Linda Rendle
Chair and Chief Executive Officer at Clorox
Sure. We're seeing pressure across all consumer groups, and we're seeing behaviors broadly outside of our categories changing for nearly everyone as they evaluate what's going on and as they think about what's happening in the future, whether that come down to the interest rate environment, etc., cost of housing, a cost of a basket of groceries when they go to the store. So we're seeing that behavior quite broadly, and we've called it value seeking. People are buying larger sizes, they're buying smaller sizes, and they're thinking about the trips they take, etc.
I would say, in particular, we always have our eyes focused on the lower income consumer as they are more pressured. And to date, we've stood very well with them. And we tend to do it during times, tough economic times for low income consumers because we deliver products at a great value that work really well and they can't afford to make a mistake in our categories. And so we've typically fared well. And we continue to see that we are doing well with low income consumers and we haven't seen a material trade to private label that isn't due to the cyber attack. And of course, we're watching that closely, as we get our distribution and our merchandising back. But we largely believe private labels growth is due to the fact that we weren't on the shelf.
And, we're seeing Q3, their share was lower than it was in Q2, we're seeing all the right indicators, our households were coming back that might have tried private label during that time when we were off the shelf. So we're watching all income tiers, always focused on low income. But that was a very general comment to say that all consumers are under more pressure and are certainly evaluating their behaviors and how they're spending their wallet.
And then when it comes to our spending plans, we had always anticipated that we would return to pre-pandemic merchandising levels before we even saw a more stressed consumer, because we just thought that was the right level of spending to ensure we were introducing people to new innovation, making sure that we're capturing new behaviors in times where consumers are open to that, for example, when they send their kids back to school or when they send the kid to college. And so we'd always anticipated that.

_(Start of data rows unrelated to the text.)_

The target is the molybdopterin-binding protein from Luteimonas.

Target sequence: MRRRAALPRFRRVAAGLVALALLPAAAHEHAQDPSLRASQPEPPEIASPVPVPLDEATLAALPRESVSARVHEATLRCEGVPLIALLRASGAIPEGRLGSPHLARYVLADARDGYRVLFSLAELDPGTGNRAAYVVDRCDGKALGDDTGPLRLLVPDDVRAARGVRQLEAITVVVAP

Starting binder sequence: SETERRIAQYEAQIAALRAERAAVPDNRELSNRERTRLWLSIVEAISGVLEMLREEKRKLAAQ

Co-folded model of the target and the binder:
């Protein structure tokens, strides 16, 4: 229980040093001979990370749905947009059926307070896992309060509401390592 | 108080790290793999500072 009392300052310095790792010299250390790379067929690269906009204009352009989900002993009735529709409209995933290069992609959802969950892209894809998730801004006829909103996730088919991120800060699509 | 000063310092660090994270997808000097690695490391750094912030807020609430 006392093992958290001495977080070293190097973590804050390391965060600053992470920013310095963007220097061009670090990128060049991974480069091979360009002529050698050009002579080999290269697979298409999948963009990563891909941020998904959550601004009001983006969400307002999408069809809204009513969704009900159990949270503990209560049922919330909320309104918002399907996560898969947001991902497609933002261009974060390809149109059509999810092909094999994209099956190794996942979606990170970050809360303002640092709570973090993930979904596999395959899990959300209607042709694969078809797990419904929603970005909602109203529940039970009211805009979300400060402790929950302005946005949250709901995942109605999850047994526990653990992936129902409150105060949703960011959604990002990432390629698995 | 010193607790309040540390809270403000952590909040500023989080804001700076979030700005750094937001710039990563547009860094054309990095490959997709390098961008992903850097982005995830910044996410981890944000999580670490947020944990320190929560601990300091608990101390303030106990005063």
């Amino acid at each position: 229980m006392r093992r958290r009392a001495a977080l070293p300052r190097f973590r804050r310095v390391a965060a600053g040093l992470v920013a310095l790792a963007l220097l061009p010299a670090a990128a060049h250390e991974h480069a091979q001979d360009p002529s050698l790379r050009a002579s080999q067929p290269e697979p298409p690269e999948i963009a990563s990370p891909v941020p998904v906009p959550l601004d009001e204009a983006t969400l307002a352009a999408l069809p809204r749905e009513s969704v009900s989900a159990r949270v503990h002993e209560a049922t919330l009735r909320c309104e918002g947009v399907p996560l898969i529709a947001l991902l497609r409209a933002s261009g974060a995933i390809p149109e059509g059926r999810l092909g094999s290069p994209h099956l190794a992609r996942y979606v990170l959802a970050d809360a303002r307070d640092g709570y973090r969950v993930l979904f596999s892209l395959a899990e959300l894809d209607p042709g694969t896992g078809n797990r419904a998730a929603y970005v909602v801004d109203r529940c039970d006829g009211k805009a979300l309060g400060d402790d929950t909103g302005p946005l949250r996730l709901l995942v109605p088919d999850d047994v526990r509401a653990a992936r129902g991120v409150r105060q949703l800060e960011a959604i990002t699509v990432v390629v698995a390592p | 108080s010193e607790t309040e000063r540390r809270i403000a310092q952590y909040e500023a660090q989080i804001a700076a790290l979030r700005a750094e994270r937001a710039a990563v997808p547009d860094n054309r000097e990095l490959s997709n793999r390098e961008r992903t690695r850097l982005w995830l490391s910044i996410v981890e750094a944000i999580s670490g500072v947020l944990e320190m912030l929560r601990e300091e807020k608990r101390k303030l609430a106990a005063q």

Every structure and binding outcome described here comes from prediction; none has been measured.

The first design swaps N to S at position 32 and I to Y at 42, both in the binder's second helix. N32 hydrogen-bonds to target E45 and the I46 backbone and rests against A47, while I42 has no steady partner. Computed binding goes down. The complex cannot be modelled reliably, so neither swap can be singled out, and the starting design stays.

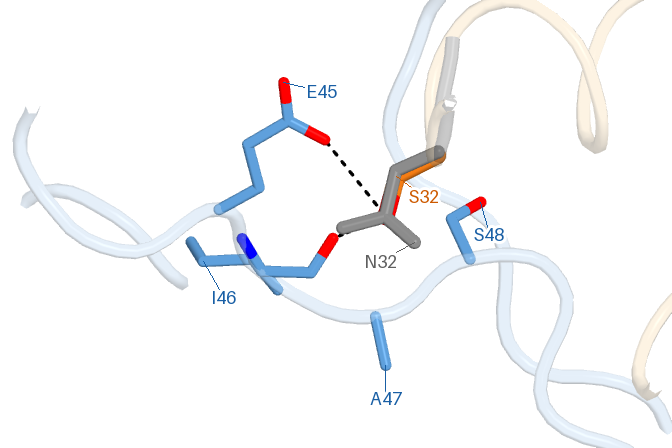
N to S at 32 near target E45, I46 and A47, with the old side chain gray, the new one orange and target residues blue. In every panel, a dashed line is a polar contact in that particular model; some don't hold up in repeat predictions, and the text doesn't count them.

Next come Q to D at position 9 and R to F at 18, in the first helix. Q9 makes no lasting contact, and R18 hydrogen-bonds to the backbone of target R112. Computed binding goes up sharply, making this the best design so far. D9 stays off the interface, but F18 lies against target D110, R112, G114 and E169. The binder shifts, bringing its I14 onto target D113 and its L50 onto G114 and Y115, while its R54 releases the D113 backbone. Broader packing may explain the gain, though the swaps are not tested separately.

And this promo, though, does also support our return to share growth and our return from a distribution perspective. So we like that it works doubly hard for us. But I wouldn't say we're doing this because of our recovery from cyber. We just always anticipated that this merchandising level would return. And then from an advertising and sales promotion level, we did increase that this year because we saw a pressured consumer and wanted to make sure that we were communicating our superior value, etc. But these are all within the range of normal spending for us in a given year.
We typically spend around 10% in advertising and sales promotion. It'll be closer to 11% this year and we're returning to a level of reduced revenue spending that we've had in the past. So we don't see any need to go further or deeper than that. We feel like we have the right level, but this really is about more normal course of business than it is, that we're seeing consumer behaviors that we need to react to.